What do you think about lower than 5-star reviews? Would you be happy with 4 stars or 3? – Ulane V.
I'm happy with one star, as long as they've read it. When your novels are as little-read as mine, you celebrate even when people are hate-reading them!
When I'm rating books myself, three stars is my default rating for a book that was good, and my most common rating by far. Four stars is for something special. Five stars for all-time favourites. Two stars for sub-par books. One star for terrible books (and sometimes that might mean well-written but morally repugnant). Or to put it another way: bad, not very good, good, very good, excellent.
I've only given one star to 27 books in my life. 435 books got five stars from me, 1574 books got four stars, 1857 books got three stars, 270 got two stars, and there are 179 books I haven't rated, usually because I worked on them, or because they weren't out yet when I marked them as read.
In general, I love star ratings.

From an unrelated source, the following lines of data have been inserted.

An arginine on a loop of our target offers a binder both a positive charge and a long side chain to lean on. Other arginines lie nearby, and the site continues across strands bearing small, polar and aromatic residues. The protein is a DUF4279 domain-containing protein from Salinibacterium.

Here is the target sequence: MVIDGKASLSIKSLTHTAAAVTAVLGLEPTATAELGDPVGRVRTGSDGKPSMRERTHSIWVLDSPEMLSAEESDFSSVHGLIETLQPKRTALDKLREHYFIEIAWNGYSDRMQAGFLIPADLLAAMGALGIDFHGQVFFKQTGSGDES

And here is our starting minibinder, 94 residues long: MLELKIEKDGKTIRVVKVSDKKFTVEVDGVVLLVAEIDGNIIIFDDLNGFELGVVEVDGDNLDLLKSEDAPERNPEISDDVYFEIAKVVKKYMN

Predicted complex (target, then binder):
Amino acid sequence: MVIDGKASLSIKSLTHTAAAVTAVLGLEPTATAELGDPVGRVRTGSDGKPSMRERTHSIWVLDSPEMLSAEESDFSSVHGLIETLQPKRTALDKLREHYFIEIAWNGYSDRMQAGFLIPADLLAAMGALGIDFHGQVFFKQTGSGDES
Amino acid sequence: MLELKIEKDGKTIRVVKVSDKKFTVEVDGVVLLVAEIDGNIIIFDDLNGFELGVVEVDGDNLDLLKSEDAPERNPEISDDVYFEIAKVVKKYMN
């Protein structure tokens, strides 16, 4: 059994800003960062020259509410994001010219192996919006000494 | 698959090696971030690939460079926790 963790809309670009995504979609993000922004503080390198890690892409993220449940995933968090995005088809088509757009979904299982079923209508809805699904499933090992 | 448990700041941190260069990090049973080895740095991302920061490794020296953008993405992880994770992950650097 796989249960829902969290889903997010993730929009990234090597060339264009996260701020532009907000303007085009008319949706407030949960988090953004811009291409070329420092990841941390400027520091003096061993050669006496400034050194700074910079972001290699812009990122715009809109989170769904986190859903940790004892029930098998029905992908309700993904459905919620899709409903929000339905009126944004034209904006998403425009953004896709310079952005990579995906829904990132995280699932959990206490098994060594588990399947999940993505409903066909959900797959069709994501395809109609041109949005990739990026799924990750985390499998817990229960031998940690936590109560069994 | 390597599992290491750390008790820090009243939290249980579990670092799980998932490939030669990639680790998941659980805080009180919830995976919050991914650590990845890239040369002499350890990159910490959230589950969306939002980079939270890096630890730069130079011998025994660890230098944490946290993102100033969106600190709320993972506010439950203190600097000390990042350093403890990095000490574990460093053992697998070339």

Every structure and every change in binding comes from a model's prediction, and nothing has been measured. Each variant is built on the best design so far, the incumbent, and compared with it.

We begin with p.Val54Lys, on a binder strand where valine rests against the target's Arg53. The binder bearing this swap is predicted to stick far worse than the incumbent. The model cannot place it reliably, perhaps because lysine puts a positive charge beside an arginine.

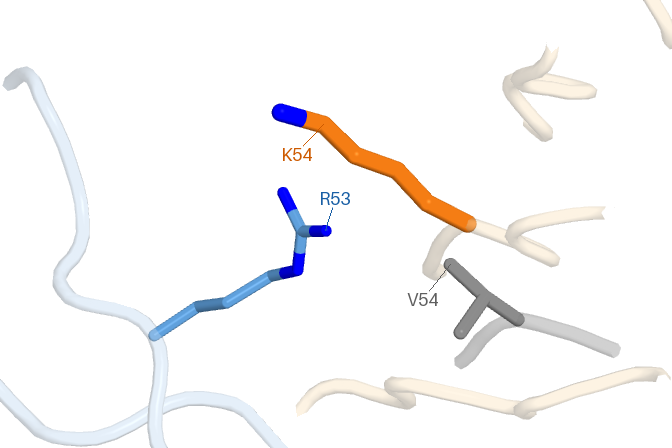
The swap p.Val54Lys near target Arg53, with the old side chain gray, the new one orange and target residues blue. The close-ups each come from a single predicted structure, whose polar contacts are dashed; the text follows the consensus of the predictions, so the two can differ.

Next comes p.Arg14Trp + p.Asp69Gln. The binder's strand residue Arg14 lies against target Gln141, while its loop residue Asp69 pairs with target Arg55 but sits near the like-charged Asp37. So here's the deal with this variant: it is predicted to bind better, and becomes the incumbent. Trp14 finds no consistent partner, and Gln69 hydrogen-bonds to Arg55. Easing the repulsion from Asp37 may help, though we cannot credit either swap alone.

As a reader, I like them because they stop reviewers who don't like a book from dodging the most important question (is it good?) because they don't want to upset their social group.

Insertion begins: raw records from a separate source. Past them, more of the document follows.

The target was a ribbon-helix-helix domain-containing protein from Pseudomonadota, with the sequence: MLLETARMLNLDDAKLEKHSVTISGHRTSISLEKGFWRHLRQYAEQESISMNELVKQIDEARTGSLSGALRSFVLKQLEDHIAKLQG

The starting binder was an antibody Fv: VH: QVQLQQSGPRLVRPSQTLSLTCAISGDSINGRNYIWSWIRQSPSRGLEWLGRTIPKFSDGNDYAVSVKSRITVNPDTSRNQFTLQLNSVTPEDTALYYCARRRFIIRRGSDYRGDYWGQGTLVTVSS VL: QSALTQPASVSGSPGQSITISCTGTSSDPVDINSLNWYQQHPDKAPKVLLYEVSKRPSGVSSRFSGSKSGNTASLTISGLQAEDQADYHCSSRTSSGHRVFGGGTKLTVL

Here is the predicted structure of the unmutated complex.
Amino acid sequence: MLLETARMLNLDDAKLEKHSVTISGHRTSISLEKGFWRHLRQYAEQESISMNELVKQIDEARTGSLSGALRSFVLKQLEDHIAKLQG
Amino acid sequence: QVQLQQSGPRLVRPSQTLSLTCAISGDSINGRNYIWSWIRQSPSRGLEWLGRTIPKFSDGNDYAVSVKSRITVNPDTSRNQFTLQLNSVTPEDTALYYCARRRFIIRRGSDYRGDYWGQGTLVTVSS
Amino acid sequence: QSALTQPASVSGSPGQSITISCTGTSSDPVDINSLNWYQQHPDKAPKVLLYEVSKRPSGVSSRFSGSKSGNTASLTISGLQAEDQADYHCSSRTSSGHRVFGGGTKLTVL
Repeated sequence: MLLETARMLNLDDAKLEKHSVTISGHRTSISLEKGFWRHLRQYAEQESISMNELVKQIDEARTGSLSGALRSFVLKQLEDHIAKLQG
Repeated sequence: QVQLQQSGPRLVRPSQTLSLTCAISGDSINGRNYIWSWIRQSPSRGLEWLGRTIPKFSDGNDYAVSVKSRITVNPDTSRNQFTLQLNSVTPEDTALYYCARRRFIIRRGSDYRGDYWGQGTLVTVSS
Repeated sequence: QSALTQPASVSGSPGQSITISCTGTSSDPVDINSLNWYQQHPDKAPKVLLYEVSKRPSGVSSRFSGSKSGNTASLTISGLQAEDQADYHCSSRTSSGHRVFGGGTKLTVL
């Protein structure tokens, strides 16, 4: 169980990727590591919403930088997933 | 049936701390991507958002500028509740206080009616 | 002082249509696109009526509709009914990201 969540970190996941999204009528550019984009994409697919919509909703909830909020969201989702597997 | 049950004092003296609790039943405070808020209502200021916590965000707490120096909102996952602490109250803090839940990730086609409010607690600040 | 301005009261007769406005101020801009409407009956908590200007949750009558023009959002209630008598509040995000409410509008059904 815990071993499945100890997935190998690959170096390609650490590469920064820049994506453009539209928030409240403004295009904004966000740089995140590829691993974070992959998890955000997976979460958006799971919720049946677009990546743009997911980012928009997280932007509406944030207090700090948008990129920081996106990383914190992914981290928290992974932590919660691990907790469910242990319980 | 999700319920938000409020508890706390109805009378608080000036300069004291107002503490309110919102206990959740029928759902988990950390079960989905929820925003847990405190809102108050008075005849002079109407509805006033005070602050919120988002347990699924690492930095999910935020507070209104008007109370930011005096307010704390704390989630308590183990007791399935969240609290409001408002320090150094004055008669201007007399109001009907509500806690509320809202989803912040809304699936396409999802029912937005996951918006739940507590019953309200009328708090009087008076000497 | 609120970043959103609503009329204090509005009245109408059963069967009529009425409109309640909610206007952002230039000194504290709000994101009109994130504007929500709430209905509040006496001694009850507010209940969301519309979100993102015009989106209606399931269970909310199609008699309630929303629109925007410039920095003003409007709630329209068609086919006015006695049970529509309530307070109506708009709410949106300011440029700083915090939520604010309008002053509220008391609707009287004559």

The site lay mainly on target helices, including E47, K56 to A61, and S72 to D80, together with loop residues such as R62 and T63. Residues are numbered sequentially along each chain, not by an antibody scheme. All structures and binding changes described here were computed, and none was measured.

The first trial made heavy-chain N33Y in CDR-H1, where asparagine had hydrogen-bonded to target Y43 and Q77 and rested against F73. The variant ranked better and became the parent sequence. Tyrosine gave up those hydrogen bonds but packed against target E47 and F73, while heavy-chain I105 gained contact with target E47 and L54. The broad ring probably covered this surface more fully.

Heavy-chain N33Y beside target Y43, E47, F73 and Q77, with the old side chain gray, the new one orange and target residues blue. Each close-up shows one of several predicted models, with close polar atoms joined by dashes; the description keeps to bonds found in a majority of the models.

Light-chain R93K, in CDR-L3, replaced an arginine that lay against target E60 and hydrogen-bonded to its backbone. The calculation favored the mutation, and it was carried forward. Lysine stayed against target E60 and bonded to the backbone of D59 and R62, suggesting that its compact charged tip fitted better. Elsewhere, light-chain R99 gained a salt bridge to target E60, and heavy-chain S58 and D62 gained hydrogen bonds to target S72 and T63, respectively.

And as a reviewer, it frees me to spend the review talking about what I liked, or what I didn't like, without worrying that I'll be misunderstood as to how good I think the book is. I once saw a chap on Twitter complaining about a book he thought I had raved about in an Interzone review, but I had just said what I liked about it. So now I'll sometimes work the words "a three-star book" into my reviews for venues that don't have star ratings, to avoid that kind of confusion. I can have lots of positive things to say about a book without thinking, overall, that it's an all-time classic.
I don't insist on other reviewers using them in TQF, though, and I don't tell the ones who do use them what scale they should use. The rating is just one aspect of the review as a whole, and if the review as a whole conveys their honest response to the work in question, I'm not fussed if they use that particular tool or not.
Buying books as gifts, reading them and then regifting 'as new' is acceptable, according to @WhichPennySmith. We're conflicted. Please advise. – Scala Radio
It's a bit like when you buy a CD for someone and receive the Amazon Auto-Rip MP3s yourself. I think it only counts as half a present…
What are you reading? – Reading Glasses Facebook group
Driftwood by Marie Brennan, about a place where what seem to be the ghosts of dead planets cluster before disappearing forever. Very good.
What's the best TV show with the worst pilot episode? – Amazon Prime Video UK
Babylon 5.
What are your favorite book adaptations? – NetGalley
The Thing. Dune. Lord of the Rings / The Hobbit. Starship Troopers. Blade Runner. The Godfather. The Silence of the Lambs. Bosch. The Prime of Miss Jean Brodie. I'll watch any Stephen King miniseries. I am really looking forward to Foundation. Least favourite adaptation: maybe the Riverworld tv movie? Talk about wasting a great premise.
What’s the worst movie you’ve ever seen in theaters? – Chris
I won't say any of those I walked out of, like Thunderbirds or Sweet November, because that wouldn't be fair. I didn't see them to the end and they might have improved. I asked to leave The Age of Innocence but Mrs Theaker wasn't having it. And was it as excruciatingly boring as I remember, or was that feeling caused by the two people whispering behind us and a projector problem that made my eyes ache every time the camera panned? There are lots of other things that I'm less keen on now, like Batman and Robin and Lost in Space, but I didn't hate them at the time. I think it's got to be The Nut Job, one of many, many unremarkable CGI films I watched with the children over the last decade.
If you had 6 minutes left to live, what's the last song you'd listen to? – Fred the Fish
My choice would be Time to Pretend by MGMT. It's one of my favourite songs, I'll never tire of hearing that keyboard riff, and it's always felt like an apocalyptic goodbye song to me. It's a big influence on the novels of Howard Phillips.
What's the longest amount of time past publication date you've taken to read and review a NetGalley ARC? – Roxanne Michelle
Just reviewed Kim Reaper and Archival Quality, both from March 2018. The oldest book still on my list is from 2013, Hell to Pay by Matthew Hughes. I've reviewed several of his other books, though. My worst example is Bitch Planet Triple Feature, which I think was from Edelweiss. I sat down to review it a week or two ago, and realised it had been 837 days since I read it. I'm going to read it again before trying to write a review.